Take every line from the listing below that contains "minibinder".

▬▬▬▬▬▬

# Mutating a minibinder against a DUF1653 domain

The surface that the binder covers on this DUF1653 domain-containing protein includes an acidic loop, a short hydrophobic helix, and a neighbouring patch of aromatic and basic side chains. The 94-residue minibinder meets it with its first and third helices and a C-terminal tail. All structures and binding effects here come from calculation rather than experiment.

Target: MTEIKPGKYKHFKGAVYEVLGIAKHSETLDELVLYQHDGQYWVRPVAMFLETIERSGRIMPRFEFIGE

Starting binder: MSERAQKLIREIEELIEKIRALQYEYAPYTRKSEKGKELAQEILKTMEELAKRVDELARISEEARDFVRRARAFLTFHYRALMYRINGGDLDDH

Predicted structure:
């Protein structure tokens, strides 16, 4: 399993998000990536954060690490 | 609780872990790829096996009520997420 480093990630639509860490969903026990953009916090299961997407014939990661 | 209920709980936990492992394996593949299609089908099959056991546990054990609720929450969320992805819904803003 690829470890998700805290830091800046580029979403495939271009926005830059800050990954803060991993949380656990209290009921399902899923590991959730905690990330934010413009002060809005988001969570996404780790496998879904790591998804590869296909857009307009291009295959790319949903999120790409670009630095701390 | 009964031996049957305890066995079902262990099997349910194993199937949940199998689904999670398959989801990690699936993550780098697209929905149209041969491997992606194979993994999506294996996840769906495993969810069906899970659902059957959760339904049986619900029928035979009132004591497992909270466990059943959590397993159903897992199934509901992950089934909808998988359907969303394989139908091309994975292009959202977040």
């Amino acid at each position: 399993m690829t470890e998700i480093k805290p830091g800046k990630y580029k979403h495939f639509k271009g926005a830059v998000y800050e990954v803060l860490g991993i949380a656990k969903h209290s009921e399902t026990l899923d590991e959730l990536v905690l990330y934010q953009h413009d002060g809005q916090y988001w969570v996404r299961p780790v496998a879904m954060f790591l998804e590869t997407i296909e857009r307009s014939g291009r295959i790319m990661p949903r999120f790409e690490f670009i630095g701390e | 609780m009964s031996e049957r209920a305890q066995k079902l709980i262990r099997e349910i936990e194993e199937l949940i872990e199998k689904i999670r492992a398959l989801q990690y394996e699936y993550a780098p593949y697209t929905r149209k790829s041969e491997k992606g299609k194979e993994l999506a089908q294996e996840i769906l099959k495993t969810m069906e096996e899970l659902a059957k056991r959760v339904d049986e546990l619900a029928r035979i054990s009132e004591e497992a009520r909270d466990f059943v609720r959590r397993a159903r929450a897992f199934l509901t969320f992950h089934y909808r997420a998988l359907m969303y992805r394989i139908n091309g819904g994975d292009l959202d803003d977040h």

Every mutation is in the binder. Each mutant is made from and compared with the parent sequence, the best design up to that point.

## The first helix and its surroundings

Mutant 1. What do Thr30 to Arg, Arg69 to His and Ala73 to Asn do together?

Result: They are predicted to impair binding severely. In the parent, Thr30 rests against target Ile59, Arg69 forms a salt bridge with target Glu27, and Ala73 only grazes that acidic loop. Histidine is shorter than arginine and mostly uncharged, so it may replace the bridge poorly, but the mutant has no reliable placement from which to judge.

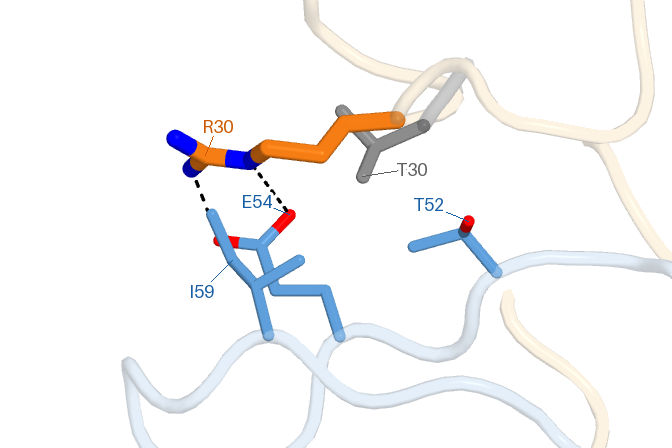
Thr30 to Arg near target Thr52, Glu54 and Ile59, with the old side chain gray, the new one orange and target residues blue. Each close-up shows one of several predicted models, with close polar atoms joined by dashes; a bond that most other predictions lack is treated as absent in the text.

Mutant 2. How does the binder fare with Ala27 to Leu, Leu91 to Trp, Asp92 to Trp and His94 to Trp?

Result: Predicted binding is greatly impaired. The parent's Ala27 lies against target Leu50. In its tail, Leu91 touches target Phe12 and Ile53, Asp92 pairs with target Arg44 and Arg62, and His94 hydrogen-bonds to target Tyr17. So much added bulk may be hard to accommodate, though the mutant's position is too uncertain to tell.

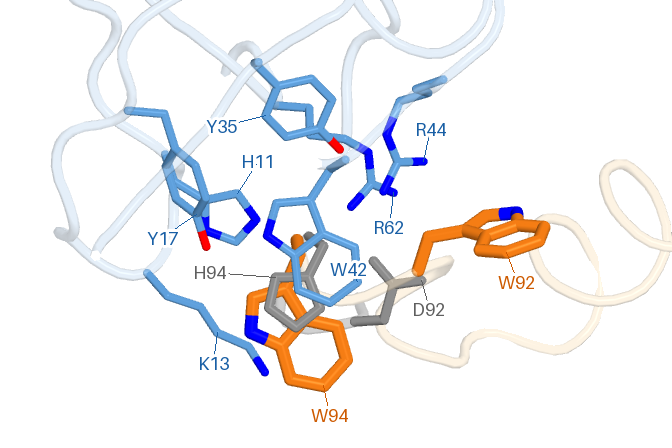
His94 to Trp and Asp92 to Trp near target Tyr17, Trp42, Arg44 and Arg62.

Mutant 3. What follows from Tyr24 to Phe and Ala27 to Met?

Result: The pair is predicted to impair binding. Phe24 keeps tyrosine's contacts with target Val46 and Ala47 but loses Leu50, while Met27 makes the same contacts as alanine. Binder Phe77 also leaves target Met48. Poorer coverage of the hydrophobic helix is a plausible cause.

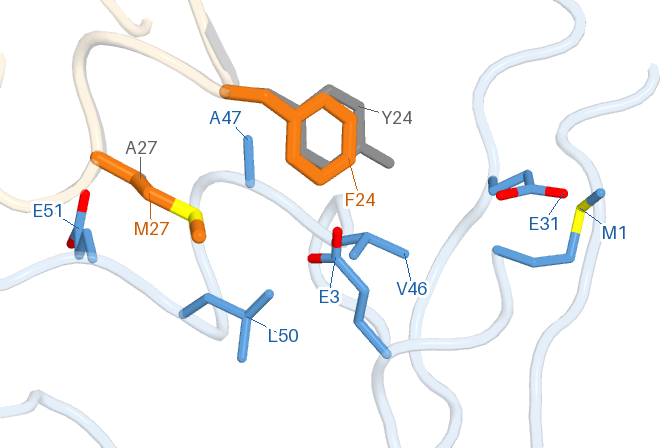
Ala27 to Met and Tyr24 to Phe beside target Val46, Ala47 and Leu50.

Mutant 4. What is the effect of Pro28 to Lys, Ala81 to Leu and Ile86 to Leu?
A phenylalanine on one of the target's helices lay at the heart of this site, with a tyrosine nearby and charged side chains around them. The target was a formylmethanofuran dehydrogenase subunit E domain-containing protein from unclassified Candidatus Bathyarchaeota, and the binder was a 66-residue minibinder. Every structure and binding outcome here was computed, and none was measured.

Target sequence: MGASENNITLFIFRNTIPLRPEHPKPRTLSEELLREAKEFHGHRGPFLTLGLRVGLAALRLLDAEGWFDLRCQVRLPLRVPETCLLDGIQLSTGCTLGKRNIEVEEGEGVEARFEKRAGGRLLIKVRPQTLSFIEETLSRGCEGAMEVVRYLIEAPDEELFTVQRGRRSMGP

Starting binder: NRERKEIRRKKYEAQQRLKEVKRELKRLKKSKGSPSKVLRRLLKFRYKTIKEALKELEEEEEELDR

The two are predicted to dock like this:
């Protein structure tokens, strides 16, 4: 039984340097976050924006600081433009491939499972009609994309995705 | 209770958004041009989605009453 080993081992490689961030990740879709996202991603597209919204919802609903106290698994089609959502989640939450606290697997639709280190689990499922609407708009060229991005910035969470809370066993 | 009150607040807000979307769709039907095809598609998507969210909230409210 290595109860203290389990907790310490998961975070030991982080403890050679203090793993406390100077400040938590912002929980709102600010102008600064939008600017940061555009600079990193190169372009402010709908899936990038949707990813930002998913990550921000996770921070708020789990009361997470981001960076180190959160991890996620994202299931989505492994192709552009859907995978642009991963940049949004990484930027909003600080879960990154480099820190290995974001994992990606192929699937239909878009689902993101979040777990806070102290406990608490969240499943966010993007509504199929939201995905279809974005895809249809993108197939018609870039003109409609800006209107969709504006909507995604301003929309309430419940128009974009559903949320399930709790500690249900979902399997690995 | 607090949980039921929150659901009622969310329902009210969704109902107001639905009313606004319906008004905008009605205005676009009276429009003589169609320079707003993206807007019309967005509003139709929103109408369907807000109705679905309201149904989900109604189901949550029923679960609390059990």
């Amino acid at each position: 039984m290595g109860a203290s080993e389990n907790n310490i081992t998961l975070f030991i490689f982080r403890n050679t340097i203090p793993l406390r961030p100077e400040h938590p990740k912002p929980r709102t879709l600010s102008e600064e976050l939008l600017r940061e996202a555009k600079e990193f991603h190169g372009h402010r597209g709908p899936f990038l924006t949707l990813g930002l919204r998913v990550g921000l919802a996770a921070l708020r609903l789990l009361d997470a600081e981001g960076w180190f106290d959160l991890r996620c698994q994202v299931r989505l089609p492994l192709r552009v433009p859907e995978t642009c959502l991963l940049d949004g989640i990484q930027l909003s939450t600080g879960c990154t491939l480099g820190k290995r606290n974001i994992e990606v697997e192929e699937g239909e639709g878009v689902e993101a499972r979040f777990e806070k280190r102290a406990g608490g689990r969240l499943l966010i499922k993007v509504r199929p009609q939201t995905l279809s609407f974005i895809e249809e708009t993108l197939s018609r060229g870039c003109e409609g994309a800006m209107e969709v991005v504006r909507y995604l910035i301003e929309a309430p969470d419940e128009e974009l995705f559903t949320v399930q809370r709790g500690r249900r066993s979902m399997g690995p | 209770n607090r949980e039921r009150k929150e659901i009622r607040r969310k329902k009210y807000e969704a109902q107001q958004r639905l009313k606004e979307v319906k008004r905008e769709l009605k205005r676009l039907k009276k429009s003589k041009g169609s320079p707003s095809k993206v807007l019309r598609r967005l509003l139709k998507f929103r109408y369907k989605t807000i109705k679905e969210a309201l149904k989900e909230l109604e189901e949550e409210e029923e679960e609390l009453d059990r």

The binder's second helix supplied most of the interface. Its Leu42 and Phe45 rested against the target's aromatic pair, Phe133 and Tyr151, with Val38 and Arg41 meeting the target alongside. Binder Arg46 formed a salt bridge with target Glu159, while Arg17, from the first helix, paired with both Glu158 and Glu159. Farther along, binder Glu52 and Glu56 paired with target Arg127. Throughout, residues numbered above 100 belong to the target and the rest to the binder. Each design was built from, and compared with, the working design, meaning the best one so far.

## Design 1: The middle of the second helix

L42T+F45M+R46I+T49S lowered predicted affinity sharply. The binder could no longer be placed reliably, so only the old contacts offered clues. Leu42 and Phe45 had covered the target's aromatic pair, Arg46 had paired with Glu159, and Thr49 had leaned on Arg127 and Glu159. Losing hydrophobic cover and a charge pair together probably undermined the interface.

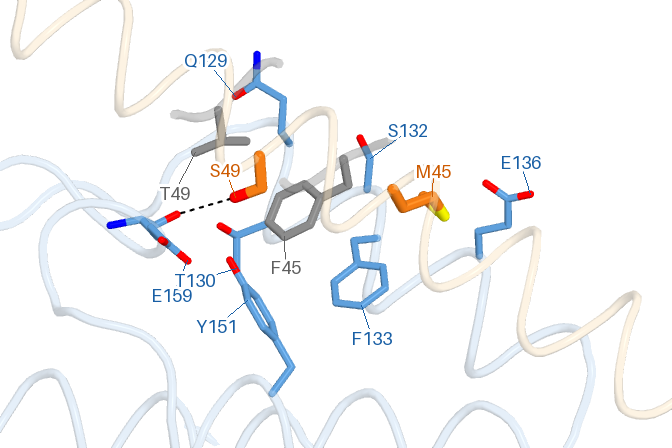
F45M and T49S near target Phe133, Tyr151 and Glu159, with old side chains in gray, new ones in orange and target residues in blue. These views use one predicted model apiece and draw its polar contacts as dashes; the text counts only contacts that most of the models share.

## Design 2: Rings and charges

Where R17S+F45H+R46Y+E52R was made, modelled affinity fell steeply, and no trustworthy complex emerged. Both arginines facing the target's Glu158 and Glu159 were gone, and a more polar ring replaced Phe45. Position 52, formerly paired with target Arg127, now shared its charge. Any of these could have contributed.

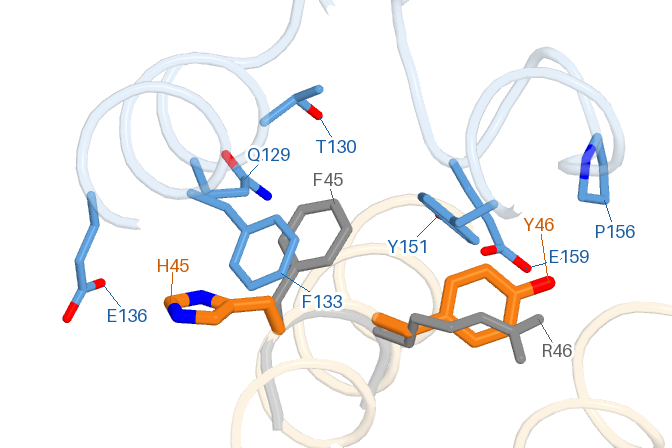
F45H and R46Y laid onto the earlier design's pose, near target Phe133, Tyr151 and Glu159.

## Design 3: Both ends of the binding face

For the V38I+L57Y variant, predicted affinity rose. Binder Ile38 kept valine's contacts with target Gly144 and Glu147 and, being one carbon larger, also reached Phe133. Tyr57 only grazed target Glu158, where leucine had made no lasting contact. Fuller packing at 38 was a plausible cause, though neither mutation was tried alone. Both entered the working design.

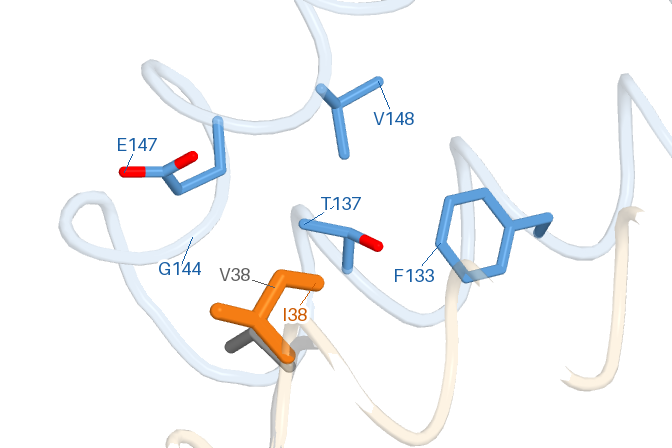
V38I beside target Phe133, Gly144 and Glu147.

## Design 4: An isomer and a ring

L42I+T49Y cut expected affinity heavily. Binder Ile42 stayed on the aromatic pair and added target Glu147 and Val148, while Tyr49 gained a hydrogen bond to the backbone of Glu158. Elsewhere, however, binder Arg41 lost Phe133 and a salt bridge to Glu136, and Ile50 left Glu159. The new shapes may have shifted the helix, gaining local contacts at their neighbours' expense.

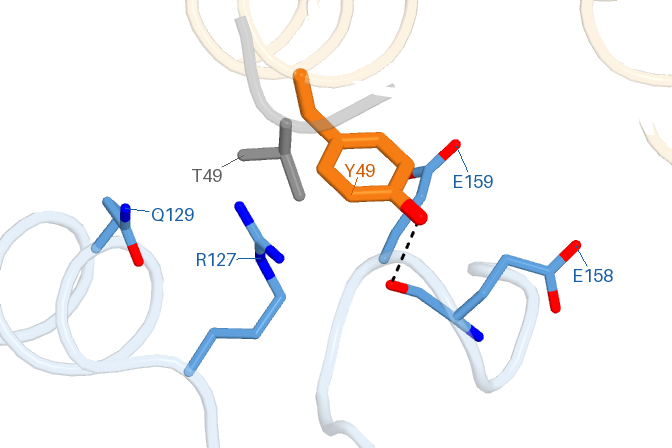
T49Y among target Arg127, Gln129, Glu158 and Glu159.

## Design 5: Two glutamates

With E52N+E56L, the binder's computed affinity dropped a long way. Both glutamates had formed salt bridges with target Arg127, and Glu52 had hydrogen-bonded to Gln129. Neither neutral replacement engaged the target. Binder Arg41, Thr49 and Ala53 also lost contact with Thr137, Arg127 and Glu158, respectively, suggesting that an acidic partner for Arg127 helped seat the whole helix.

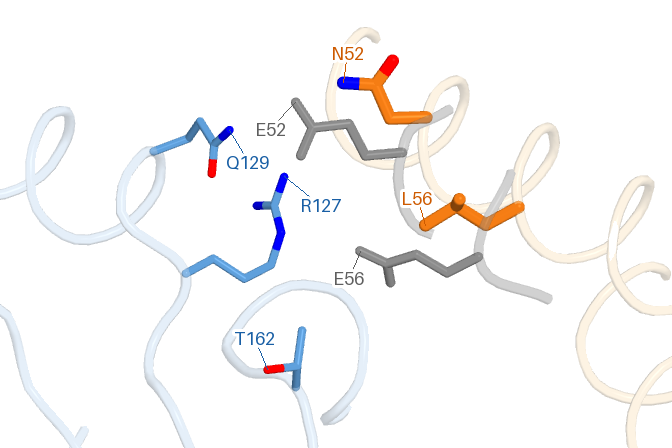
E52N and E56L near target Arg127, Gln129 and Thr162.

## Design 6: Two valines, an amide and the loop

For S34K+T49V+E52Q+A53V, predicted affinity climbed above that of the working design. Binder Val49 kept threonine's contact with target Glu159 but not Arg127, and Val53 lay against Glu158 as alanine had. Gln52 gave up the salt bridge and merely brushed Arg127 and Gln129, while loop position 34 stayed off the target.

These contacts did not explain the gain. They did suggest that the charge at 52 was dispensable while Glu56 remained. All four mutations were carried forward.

▬▬▬▬▬▬

▶ EXERCISE SOLUTION
# Mutating a minibinder against a DUF1653 domain
The surface that the binder covers on this DUF1653 domain-containing protein includes an acidic loop, a short hydrophobic helix, and a neighbouring patch of aromatic and basic side chains. The 94-residue minibinder meets it with its first and third helices and a C-terminal tail. All structures and binding effects here come from calculation rather than experiment.
A phenylalanine on one of the target's helices lay at the heart of this site, with a tyrosine nearby and charged side chains around them. The target was a formylmethanofuran dehydrogenase subunit E domain-containing protein from unclassified Candidatus Bathyarchaeota, and the binder was a 66-residue minibinder. Every structure and binding outcome here was computed, and none was measured.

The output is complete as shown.